Should Your Production Scheduling Software Consider Tooling?
You are evaluating production scheduling software. Should the ability to automatically consider tooling be a requirement? If so, how?
The need for your production scheduling software to consider tooling constraints is very much dependent upon your type of business. Some businesses don’t need tooling to be considered at all. In other businesses, the way in which tooling should be handled by the production scheduling software is very much a function of the type of business. Some different types of tooling that might be used by different kinds of businesses are described below:
1. Consumable tooling – an example might be a cutting tool. These types of tooling wear down as they are used. Eventually, the useful life of the tooling is exceeded, and it is discarded. Consumable tooling is usually fairly inexpensive.
2. Fixed Tooling – examples might be injection molds in the plastics industry or progressive dies in the stamping industry. Usually this tooling is quite expensive. In some cases, fixed tooling can produce more than one part simultaneously. The simultaneously made parts may be the same or different part numbers. In other cases, fixed tooling can produce different part numbers only after tooling components are changed out. Sometimes fixed tooling can only run in a subset of available machines (e.g. a mold may run in an injection machine of 50 tons, but not an injection machine of 25 tons).

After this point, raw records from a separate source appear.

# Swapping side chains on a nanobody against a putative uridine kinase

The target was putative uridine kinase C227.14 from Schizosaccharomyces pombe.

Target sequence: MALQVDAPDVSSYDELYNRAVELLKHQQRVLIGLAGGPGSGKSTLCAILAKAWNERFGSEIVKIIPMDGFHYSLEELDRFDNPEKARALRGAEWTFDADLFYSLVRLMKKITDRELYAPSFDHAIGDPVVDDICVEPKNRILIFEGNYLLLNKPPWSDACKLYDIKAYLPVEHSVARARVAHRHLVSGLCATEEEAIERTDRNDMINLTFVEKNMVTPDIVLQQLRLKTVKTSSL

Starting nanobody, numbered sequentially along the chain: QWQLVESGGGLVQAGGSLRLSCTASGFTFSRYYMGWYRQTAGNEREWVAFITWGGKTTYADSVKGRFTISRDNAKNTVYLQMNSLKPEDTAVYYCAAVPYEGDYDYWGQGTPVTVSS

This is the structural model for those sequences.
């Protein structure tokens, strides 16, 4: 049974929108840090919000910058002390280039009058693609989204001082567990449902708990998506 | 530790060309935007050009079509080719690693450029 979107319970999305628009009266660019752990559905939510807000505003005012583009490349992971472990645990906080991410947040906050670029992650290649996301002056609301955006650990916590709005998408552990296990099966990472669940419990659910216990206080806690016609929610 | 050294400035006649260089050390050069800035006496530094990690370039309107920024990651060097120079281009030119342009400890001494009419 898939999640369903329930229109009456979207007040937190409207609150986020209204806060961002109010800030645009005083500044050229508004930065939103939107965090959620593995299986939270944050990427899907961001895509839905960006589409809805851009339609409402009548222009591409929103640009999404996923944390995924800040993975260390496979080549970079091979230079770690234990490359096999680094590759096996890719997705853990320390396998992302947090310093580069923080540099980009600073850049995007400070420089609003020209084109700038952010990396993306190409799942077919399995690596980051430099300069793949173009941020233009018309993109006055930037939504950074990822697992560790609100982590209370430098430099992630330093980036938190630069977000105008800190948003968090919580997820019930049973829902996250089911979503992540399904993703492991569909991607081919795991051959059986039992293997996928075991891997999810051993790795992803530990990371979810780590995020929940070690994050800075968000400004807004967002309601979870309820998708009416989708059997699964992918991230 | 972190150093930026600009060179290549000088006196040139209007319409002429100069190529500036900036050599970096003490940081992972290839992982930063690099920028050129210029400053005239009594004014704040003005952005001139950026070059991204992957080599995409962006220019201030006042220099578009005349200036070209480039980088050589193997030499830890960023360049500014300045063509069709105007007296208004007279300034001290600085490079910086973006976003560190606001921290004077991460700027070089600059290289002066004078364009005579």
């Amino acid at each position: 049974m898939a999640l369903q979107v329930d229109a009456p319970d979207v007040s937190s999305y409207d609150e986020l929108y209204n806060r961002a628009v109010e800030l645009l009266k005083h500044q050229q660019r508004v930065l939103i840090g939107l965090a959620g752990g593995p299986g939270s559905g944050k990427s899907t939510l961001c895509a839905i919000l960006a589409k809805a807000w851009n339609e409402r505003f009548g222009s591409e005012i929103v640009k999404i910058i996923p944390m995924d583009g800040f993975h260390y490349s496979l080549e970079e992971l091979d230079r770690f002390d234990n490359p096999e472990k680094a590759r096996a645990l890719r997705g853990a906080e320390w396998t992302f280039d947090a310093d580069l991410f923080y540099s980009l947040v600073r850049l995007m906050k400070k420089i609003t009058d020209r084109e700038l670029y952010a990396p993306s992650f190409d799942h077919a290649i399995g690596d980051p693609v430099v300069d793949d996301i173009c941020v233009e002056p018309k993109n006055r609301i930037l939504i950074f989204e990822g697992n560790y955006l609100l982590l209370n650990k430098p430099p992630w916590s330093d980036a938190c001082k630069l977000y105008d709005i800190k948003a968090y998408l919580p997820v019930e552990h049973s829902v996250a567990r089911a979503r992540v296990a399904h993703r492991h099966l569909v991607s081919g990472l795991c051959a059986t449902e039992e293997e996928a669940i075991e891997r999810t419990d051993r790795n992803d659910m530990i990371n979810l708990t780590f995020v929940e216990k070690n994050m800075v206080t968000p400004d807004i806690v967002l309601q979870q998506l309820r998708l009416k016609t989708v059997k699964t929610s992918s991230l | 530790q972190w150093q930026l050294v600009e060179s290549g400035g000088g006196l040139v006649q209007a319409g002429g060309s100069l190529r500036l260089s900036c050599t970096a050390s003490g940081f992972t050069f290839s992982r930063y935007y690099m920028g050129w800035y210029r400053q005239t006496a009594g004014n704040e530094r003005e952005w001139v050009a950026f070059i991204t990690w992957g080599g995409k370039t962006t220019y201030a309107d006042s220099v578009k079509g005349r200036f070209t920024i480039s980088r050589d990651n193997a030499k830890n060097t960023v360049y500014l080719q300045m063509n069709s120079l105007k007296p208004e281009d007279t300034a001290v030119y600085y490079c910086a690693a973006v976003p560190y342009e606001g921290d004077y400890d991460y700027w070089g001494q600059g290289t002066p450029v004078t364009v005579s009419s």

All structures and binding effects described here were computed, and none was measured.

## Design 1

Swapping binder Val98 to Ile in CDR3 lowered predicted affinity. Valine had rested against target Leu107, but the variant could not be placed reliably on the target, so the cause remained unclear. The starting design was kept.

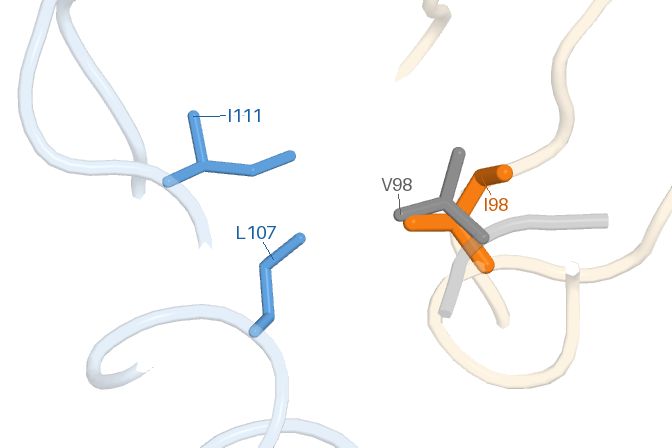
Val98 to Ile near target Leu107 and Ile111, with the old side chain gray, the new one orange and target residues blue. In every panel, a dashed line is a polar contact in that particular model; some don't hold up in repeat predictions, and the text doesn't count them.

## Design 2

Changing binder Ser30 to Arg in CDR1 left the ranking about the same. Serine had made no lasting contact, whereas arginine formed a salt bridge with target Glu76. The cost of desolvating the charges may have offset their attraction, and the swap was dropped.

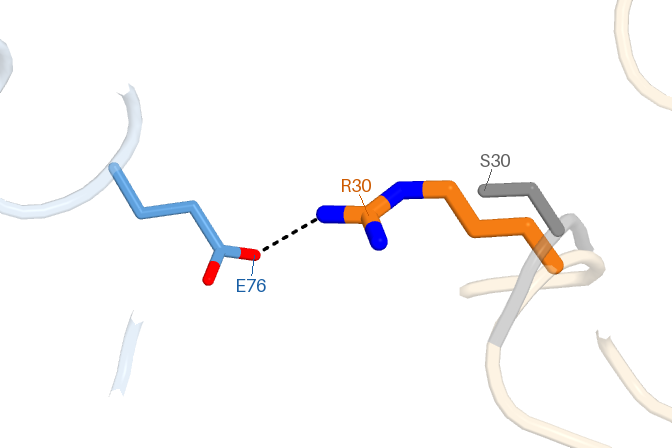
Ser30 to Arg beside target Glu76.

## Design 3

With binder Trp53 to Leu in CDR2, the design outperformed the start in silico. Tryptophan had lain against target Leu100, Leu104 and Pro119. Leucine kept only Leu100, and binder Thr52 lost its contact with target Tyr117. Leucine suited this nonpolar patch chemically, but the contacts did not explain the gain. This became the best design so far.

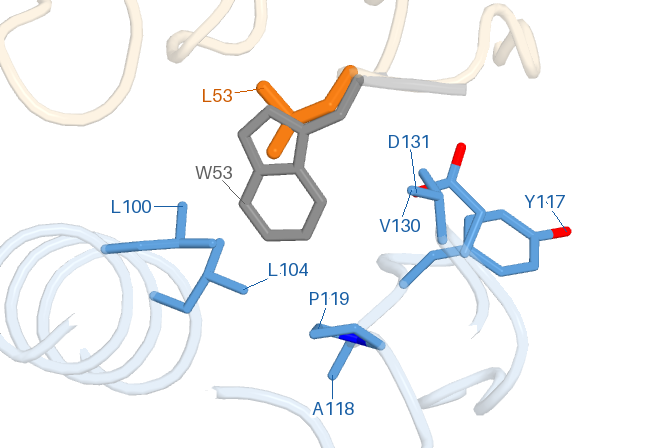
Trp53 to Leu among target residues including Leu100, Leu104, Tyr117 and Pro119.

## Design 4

3. Tooling components – per number 2 above, changing tooling components in mold or a die can result in the mold or die producing different part numbers.

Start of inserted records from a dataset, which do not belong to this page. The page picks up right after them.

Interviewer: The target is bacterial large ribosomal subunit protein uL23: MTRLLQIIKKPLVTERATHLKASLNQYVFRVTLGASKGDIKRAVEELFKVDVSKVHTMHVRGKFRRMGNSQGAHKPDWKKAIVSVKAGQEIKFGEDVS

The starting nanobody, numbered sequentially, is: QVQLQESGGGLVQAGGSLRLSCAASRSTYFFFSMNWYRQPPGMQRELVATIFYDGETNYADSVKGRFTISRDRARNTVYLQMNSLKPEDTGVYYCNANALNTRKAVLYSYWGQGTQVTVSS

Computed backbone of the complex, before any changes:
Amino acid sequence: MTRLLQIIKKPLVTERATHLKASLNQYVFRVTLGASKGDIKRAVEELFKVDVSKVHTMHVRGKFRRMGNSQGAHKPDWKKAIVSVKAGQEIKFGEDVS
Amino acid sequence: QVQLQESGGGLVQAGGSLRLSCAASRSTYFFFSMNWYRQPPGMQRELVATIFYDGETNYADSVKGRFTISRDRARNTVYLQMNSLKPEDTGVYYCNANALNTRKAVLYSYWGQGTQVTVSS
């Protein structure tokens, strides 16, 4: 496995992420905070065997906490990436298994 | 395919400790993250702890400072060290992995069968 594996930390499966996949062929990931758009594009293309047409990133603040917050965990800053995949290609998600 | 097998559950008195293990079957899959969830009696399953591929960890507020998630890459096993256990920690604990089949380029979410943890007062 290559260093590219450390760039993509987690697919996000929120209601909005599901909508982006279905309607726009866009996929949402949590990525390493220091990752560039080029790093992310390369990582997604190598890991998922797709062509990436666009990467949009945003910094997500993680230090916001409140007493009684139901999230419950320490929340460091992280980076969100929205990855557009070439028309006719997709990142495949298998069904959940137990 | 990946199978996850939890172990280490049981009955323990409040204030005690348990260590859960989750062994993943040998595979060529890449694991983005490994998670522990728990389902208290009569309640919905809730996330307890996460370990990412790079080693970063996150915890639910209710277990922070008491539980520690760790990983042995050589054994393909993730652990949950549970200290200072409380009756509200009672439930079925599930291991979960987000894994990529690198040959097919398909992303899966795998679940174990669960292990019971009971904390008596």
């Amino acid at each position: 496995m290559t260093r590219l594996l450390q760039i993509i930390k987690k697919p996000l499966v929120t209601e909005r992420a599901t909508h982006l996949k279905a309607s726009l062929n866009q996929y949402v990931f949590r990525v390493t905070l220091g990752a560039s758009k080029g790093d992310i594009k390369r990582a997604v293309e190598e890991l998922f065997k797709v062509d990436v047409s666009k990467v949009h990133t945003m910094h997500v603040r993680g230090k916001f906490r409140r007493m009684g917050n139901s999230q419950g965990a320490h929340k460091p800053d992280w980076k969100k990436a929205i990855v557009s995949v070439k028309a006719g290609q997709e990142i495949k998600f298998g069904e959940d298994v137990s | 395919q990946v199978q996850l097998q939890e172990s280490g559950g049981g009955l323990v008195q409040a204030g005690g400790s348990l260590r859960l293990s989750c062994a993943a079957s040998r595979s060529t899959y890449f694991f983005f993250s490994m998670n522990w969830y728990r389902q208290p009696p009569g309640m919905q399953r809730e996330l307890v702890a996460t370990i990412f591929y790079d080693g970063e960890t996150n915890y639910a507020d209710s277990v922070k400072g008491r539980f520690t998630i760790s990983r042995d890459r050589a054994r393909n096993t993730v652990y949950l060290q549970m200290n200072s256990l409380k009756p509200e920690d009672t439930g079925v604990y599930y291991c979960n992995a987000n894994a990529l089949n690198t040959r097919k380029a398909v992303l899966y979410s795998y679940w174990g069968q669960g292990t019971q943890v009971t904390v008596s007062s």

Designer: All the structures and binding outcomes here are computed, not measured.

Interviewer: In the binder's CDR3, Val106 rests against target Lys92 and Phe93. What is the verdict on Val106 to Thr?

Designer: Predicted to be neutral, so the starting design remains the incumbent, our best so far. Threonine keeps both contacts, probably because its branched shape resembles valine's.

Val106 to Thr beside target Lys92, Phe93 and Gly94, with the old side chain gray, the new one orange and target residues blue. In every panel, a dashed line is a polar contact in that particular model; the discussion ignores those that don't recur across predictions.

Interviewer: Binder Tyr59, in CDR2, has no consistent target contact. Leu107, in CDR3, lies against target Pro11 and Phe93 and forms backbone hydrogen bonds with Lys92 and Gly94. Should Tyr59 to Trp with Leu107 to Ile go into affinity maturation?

Fixtures – fixtures are similar to fixed tooling in that they can be quite expensive.
4. Fixtures – differ from fixed tooling in that fixed tooling is typically used at one operation. However, a part can be attached to a fixture and travel with it through multiple operations.
What kind of features should your production scheduling software have to handle the types of tooling discussed above?
1. Consumable tooling – Must handle the gradual consumption of the useful life of the tool. Often modeled as inventory. Each individual tool is modeled as an inventory location. The life of the tool is the quantity of inventory available in the location. The quantity required on the operation’s bill of material is the life of the tool required at that particular operation.
2. Fixed Tooling – Should allow more than one but less than an infinite number of parts to be scheduled from the tool simultaneously. Must allow only certain part numbers with certain characteristics to be scheduled simultaneously in the tool. Should conditionally pick tools and machines so that feasible solutions are chosen – e.g. a mold requiring 25 tons of pressure can run in either 25 or 50 ton machines, but a mold requiring 50 tons of pressure can only run in 50 ton machines.
3. Tooling components – Must be modeled concurrently with the main tool (mold or die). The software needs to schedule so feasible combinations of main tools, components, and machines are chosen.
4. Fixtures – The software needs to schedule so that if a fixture is used over multiple operations, the fixture must always be tied up, even for the time the associated part is waiting in queue.
Make sure that the production scheduling software you chose has the necessary features to model the types of tooling that are important in your business.